Да, предстоявшее было уж слишком неожиданным. Незаметно оно затесалось с утра в обычный рабочий день, притворившись пустяком, и вот — на тебе, пустяк!..
Луна вырвалась из облаков, тени налились тяжестью, прилегли к земле, и дорога открылась почти до поворота. Там, на границе полной тьмы, Стрепетову почудилось движение.
Шли двое. Уже было видно, что один большой и грузный, другой щупловатый, в светлой рубашке. Уже различимо донеслось несколько слов. Ближе. Ближе. Рядом. Стрепетов все стоял за своим деревом.

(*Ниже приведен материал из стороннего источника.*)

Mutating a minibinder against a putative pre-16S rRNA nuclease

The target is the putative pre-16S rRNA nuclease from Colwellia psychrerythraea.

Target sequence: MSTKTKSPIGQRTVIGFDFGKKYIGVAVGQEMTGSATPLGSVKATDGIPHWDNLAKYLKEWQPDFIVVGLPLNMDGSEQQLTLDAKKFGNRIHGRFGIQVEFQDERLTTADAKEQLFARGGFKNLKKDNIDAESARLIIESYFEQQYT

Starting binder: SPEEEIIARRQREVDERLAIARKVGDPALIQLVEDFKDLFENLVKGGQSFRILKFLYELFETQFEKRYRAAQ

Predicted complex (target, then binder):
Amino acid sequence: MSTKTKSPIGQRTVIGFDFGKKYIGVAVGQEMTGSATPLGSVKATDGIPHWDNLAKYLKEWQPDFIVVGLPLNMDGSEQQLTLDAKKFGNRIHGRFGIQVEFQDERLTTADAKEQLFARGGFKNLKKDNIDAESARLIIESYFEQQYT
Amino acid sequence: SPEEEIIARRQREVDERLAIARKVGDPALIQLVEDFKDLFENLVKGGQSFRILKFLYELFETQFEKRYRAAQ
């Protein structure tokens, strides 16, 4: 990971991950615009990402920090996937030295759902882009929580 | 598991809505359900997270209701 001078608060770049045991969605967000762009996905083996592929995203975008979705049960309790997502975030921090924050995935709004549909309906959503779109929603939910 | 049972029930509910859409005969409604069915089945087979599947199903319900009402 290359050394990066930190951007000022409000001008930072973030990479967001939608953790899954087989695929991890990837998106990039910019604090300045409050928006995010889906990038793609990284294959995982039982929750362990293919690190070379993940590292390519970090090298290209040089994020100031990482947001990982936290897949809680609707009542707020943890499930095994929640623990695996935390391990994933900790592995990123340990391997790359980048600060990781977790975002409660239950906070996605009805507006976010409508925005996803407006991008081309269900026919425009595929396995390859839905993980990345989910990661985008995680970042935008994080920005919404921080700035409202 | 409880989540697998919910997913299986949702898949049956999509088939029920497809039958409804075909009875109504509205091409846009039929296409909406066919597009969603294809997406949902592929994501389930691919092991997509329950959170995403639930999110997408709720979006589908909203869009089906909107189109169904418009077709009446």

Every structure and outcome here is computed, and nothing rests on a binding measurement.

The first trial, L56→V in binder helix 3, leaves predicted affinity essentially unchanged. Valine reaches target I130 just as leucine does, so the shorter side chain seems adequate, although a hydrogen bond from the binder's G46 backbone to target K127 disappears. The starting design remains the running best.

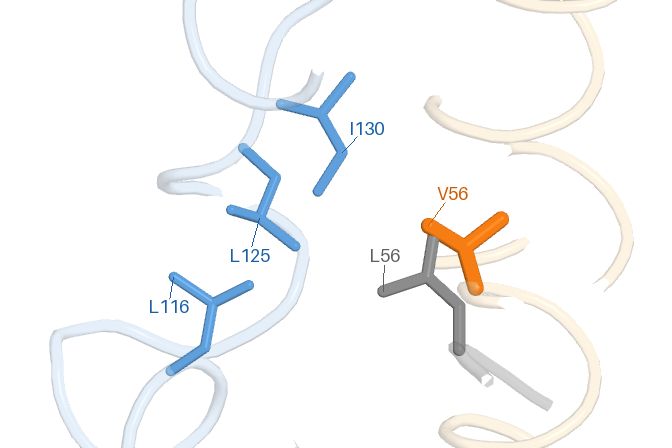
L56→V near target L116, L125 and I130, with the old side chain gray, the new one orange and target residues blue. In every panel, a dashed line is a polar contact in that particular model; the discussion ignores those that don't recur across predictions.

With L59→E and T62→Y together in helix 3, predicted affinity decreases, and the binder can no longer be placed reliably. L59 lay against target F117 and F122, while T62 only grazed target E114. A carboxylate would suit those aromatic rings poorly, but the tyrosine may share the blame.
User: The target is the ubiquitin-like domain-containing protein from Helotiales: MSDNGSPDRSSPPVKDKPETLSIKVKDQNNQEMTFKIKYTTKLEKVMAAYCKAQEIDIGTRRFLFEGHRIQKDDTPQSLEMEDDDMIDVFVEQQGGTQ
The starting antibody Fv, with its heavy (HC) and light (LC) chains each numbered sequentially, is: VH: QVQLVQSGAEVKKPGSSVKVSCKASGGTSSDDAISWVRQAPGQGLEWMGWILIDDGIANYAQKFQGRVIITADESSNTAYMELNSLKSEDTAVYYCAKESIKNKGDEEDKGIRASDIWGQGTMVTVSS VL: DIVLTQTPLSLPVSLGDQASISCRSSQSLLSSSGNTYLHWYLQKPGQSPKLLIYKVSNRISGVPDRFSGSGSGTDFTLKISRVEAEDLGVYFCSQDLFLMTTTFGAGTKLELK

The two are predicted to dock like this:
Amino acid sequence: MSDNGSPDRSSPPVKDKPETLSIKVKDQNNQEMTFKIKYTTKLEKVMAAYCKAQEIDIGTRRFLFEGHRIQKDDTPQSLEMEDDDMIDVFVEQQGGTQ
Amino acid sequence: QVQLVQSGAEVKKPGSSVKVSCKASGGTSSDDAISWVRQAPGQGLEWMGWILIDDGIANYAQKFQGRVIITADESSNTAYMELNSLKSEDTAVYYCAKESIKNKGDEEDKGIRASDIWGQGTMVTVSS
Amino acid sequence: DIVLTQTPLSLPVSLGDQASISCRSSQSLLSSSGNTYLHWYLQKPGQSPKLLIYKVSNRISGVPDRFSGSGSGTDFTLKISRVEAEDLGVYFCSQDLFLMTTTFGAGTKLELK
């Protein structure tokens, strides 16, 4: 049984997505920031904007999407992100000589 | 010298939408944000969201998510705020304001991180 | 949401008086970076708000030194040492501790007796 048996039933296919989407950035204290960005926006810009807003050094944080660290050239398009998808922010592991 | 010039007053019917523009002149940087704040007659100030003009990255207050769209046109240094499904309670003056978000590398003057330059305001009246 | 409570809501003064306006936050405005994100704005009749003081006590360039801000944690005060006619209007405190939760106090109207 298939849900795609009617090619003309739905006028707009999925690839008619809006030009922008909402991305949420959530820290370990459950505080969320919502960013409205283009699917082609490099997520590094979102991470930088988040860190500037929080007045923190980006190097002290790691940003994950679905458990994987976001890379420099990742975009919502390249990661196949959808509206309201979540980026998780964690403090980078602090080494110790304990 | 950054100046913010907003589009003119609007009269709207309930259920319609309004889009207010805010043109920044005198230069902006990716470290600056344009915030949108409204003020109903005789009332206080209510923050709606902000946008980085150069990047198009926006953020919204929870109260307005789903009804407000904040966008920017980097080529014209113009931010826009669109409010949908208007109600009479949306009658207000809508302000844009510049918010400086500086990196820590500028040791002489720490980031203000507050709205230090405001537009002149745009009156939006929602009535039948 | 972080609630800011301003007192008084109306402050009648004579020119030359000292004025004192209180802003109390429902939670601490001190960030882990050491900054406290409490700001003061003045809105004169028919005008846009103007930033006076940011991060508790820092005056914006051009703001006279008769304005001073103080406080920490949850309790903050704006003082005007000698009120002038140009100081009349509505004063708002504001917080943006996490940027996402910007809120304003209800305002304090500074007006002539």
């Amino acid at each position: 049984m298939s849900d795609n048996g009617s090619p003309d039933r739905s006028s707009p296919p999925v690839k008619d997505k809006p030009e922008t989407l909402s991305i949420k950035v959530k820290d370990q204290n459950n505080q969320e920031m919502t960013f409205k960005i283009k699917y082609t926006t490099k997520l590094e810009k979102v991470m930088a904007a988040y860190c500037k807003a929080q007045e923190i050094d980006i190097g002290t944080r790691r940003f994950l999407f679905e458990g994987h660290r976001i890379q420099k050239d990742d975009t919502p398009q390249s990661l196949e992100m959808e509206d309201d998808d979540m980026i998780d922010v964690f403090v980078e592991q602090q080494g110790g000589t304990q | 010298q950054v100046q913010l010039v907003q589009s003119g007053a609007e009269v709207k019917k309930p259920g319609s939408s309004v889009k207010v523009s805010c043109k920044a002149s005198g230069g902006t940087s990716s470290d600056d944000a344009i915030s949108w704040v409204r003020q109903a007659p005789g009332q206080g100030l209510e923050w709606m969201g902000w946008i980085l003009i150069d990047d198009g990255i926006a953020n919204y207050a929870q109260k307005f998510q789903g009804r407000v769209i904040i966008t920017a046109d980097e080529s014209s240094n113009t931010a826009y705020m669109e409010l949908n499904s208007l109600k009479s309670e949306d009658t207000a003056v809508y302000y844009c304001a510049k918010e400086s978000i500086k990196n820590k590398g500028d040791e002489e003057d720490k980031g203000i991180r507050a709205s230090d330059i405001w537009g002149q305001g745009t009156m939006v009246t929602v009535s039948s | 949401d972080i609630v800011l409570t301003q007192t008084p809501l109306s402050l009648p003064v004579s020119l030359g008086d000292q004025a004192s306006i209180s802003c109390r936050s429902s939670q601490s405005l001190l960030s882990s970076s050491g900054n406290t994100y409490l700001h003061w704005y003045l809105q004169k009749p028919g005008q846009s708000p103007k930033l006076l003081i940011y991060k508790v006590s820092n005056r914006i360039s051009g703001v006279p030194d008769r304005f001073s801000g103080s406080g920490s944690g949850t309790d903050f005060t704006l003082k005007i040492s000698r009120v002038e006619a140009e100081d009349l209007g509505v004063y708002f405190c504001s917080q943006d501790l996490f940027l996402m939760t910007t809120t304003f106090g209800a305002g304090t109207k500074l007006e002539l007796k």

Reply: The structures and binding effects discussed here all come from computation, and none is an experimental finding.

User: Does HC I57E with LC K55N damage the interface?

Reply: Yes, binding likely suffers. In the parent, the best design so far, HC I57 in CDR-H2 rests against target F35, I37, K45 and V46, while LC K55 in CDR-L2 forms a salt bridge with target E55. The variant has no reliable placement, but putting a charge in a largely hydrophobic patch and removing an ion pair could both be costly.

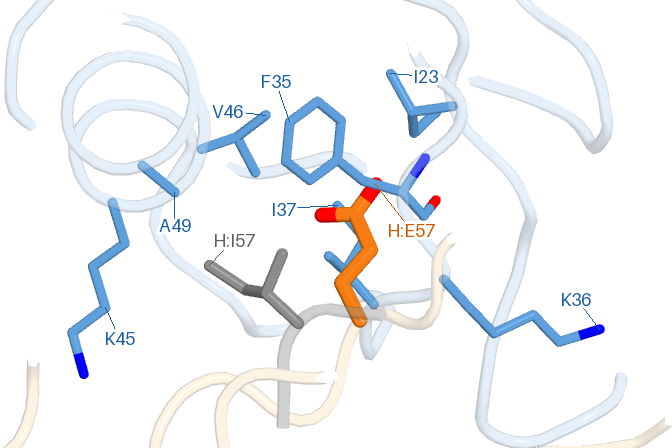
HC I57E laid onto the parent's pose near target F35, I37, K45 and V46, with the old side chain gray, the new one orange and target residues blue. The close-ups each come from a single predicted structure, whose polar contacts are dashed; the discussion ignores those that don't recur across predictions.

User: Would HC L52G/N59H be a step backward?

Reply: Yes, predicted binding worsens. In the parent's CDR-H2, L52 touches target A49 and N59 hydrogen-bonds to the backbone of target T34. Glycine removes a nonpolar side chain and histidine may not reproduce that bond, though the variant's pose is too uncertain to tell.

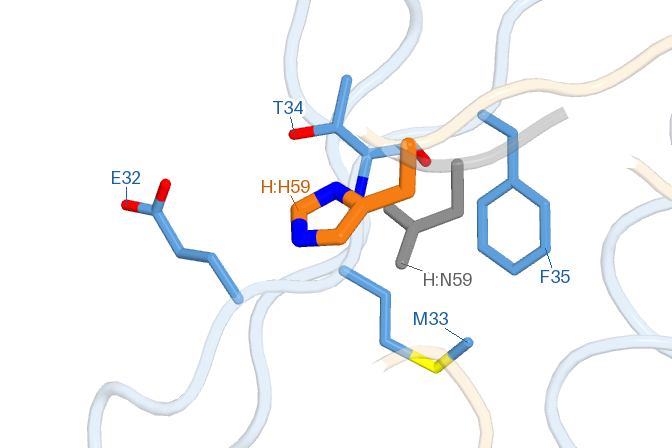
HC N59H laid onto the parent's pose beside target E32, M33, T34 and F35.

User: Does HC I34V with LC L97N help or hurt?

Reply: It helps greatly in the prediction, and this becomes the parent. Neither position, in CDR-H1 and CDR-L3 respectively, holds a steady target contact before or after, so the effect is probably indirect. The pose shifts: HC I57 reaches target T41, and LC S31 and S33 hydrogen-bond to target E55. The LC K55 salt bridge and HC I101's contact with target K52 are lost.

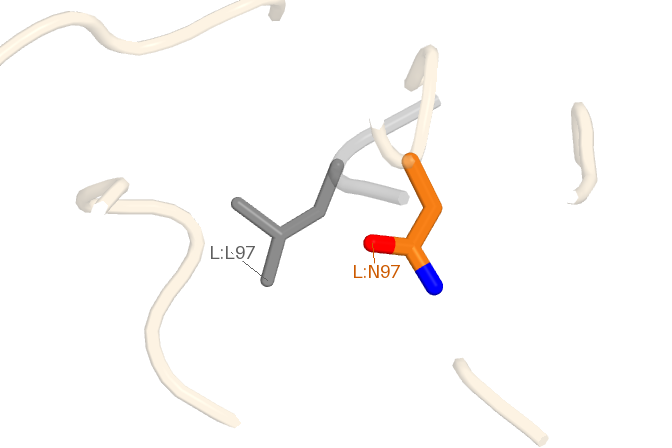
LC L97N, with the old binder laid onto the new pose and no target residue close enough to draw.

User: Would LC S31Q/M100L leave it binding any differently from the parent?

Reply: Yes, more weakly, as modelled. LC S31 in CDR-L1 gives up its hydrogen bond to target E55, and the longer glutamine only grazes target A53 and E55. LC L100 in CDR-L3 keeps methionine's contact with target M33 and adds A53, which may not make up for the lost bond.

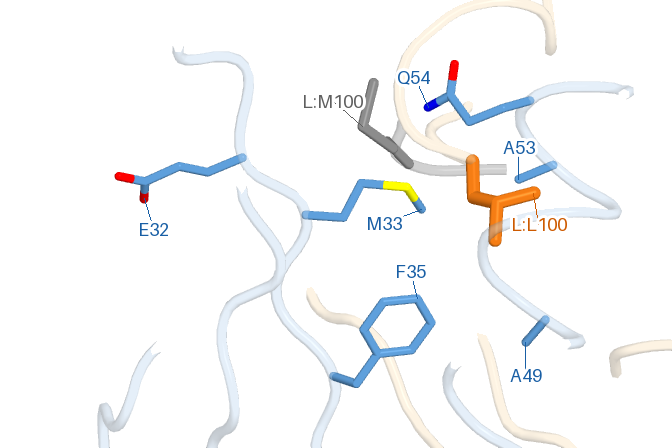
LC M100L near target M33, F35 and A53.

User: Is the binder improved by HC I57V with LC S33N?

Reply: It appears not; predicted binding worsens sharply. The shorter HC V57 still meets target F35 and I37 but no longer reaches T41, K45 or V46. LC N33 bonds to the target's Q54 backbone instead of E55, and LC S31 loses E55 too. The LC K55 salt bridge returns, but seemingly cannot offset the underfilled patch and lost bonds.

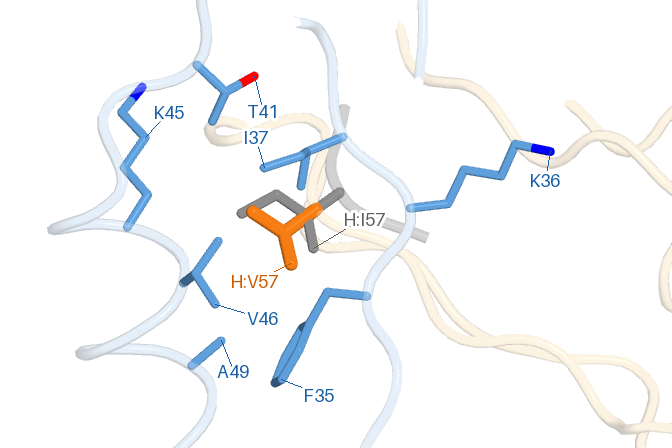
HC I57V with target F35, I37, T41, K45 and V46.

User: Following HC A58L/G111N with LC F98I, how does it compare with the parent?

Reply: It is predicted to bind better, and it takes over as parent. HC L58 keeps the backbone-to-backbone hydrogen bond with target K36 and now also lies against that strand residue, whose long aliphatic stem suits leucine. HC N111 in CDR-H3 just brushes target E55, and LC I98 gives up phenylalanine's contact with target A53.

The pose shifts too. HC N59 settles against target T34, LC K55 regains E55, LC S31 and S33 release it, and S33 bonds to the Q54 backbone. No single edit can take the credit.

Он очутился на обочине как раз тогда, когда идущие были ближе всего, но еще не могли достать его одним скачком; он крикнул, приказывая остановиться; столбик света прыгнул с лица на лицо, подтверждая, что ошибки нет, и тотчас погас, пока глаза не успели к нему привыкнуть... Но тут они опомнились и ринулись назад, взбивая подошвами пыль. «Стой!» — Стрепетов крикнул и выстрелил в воздух. Выстрел словно отбросил друг от друга тех двоих, бежавших до этого плечом к плечу. Грузный кинулся в поле; тот, что в светлой рубашке — к лесу. Стрепетов свернул в поле. Легко настигая бегущего, Стрепетов уже прилаживался, как половчее дать ему подножку, когда тот внезапно остановился и встретил его грудь в грудь. Взметнулась рука, оставив за собой коротко блеснувший след, но Стрепетов успел выстрелить во второй раз. Занесенный кулак разжался, и из него выпал нож.

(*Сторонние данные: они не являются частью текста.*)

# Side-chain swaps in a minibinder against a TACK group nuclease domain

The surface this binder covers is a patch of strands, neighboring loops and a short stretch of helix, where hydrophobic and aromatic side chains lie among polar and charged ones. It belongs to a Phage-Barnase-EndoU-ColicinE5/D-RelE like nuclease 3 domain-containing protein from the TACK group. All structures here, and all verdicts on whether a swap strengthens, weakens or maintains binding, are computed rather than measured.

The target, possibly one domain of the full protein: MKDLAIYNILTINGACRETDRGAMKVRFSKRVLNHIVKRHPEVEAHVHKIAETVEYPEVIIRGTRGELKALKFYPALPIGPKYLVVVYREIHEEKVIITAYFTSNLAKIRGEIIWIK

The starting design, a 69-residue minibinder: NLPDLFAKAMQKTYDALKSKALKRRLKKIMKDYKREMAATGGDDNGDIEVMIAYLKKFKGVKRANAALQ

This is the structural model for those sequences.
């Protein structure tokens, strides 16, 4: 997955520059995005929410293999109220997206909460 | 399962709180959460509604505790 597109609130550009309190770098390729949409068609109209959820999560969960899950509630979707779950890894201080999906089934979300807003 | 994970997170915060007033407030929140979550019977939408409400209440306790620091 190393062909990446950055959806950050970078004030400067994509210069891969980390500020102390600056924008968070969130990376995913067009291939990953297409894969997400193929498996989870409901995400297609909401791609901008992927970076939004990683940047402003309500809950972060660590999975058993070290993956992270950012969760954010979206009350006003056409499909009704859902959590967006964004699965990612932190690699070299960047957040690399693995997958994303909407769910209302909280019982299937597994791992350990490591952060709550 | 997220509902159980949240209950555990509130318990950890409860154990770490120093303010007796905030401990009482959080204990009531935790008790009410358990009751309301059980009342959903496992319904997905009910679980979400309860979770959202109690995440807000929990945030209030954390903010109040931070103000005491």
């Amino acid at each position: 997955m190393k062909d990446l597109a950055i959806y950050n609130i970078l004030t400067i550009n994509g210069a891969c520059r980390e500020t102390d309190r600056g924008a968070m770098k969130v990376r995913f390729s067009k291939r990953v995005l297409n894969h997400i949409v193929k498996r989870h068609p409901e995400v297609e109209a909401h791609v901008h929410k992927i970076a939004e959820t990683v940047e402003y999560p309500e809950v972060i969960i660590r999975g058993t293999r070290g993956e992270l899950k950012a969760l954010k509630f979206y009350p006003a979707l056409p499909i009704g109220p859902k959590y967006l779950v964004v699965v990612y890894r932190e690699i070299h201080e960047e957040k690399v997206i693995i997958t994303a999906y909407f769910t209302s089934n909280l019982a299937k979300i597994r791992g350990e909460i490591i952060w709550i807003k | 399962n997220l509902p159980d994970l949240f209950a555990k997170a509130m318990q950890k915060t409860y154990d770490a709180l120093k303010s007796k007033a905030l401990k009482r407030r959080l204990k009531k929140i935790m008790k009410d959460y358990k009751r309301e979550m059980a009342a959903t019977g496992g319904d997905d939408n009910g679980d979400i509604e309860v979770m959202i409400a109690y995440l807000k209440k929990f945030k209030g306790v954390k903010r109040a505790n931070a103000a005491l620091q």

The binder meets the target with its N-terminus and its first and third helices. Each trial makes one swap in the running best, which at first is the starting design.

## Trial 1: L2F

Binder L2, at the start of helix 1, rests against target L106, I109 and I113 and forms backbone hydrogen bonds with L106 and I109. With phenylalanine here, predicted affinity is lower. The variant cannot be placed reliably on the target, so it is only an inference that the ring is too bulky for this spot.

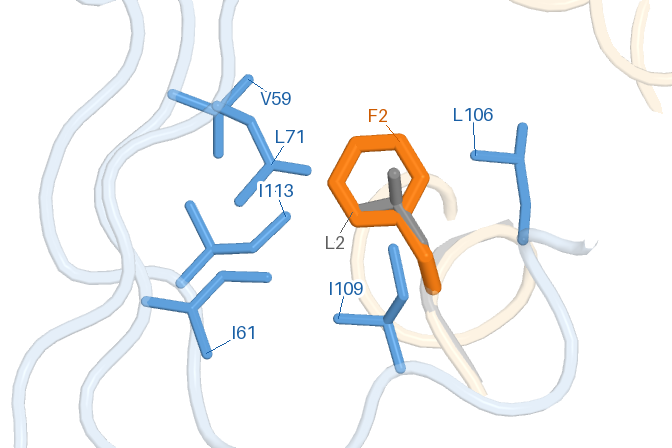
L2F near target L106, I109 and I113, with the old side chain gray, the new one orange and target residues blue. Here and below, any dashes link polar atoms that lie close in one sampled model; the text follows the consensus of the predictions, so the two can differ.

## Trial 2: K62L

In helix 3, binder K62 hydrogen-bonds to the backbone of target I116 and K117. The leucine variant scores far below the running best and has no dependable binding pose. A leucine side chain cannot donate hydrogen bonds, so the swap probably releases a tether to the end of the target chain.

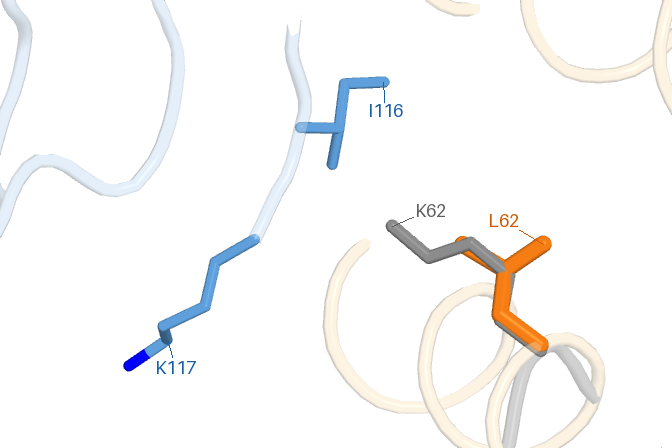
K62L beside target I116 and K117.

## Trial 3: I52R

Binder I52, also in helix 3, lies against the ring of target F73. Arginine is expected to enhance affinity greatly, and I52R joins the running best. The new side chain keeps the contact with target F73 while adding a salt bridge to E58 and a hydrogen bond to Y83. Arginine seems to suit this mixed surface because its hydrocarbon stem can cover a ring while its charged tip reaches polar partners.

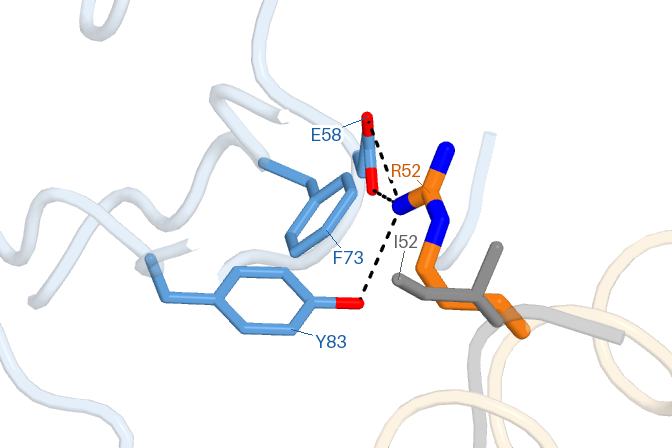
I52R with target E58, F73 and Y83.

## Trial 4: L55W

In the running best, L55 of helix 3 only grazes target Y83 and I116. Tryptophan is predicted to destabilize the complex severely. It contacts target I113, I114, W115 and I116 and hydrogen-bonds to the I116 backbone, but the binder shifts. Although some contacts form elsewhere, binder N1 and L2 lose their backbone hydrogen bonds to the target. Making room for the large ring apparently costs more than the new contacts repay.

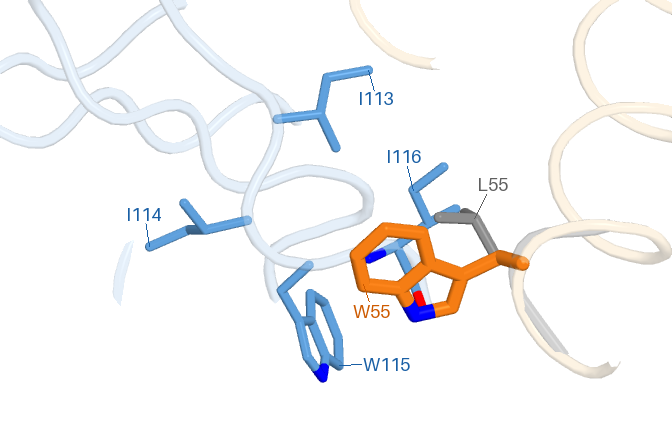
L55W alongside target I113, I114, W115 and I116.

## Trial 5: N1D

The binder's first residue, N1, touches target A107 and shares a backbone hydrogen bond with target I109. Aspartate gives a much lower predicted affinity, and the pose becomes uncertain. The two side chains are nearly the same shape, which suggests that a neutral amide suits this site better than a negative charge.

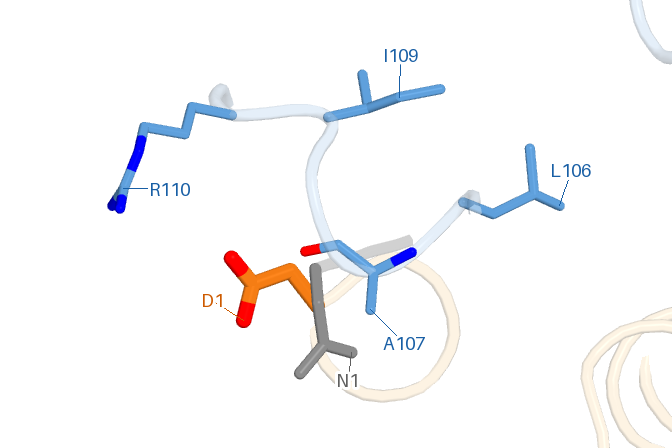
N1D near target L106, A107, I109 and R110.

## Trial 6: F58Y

Преступник сделал три коротких бесцельных шага и осел в траву. Теперь Стрепетов повернулся к лесу. Светлая рубашка отчаянно рвалась к спасительным елкам, распарывая кусты. Стрепетов не ощутил даже толчка к погоне, зная, что отсюда уходить нельзя. Но азарт схватки продолжал действовать. Рука с пистолетом поднялась и закаменела, но тут Стрепетов — уже Стрепетов-следователь, а не участник схватки — толкнул руку вниз и разрядил пистолет мимо.
— Промазал! — злорадно сказали сзади.
— Промазал, — согласился Стрепетов, провожая взглядом узкую светлую спину, ворвавшуюся наконец в ельник. Лес укрыл ее, и палая хвоя заглушила панический топот.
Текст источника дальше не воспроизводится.